### Stored entries
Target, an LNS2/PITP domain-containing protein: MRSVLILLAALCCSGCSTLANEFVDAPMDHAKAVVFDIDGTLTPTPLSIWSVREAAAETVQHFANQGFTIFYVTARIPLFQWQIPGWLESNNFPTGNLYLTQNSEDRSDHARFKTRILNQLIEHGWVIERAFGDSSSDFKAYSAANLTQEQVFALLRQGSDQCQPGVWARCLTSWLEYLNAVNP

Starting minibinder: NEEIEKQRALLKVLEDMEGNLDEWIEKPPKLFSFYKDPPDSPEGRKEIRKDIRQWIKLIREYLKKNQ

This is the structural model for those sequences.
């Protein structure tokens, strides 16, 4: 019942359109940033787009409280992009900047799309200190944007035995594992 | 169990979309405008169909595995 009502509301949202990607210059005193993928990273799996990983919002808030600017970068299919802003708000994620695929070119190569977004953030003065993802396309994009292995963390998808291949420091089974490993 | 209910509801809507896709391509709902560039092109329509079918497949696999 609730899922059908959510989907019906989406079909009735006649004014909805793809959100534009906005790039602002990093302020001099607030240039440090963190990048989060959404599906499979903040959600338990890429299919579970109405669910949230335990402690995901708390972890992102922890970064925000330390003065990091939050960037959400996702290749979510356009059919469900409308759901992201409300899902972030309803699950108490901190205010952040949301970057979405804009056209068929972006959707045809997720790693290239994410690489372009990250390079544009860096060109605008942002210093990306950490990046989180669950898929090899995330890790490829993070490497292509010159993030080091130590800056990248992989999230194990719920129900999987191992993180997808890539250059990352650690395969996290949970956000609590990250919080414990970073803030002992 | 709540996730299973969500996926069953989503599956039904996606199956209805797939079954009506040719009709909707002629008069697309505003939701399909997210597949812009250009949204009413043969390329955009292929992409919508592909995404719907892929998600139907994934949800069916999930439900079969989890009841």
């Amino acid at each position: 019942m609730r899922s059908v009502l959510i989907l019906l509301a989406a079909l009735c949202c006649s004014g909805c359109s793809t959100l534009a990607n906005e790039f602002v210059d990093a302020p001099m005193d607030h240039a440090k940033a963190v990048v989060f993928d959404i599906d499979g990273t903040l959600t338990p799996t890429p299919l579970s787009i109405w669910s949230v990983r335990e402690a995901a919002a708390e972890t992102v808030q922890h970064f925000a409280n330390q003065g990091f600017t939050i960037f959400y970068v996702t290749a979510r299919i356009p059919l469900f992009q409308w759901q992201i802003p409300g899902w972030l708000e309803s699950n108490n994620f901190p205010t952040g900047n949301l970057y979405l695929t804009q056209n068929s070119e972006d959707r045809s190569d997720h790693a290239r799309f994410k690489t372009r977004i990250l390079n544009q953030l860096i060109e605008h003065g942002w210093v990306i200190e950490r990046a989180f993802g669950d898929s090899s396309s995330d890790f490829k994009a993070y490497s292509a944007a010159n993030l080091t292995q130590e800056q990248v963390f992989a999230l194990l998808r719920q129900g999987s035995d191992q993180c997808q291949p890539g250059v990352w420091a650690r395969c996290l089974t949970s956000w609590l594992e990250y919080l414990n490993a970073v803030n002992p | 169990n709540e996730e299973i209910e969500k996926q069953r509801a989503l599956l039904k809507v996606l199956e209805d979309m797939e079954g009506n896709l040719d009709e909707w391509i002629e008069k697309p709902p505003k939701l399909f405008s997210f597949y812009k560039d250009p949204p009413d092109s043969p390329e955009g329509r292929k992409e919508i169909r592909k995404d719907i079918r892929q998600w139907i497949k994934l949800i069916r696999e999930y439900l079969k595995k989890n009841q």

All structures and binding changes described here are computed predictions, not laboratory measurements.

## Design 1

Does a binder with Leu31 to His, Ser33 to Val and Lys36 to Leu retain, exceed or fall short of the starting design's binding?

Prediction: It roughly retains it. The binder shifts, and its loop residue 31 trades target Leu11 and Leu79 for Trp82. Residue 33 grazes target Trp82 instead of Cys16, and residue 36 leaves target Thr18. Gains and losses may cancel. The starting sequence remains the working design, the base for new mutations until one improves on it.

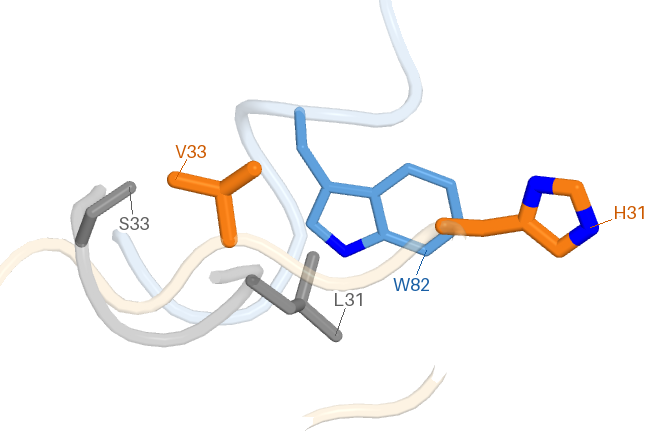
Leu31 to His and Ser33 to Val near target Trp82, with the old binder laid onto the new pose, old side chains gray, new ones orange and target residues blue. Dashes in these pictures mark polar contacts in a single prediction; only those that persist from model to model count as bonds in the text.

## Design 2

### HOW TO COMPLETE THIS TASK
For the word "model", count the lines of the data that contain it and report only the total.

### ANSWER TO THE PROBLEM
2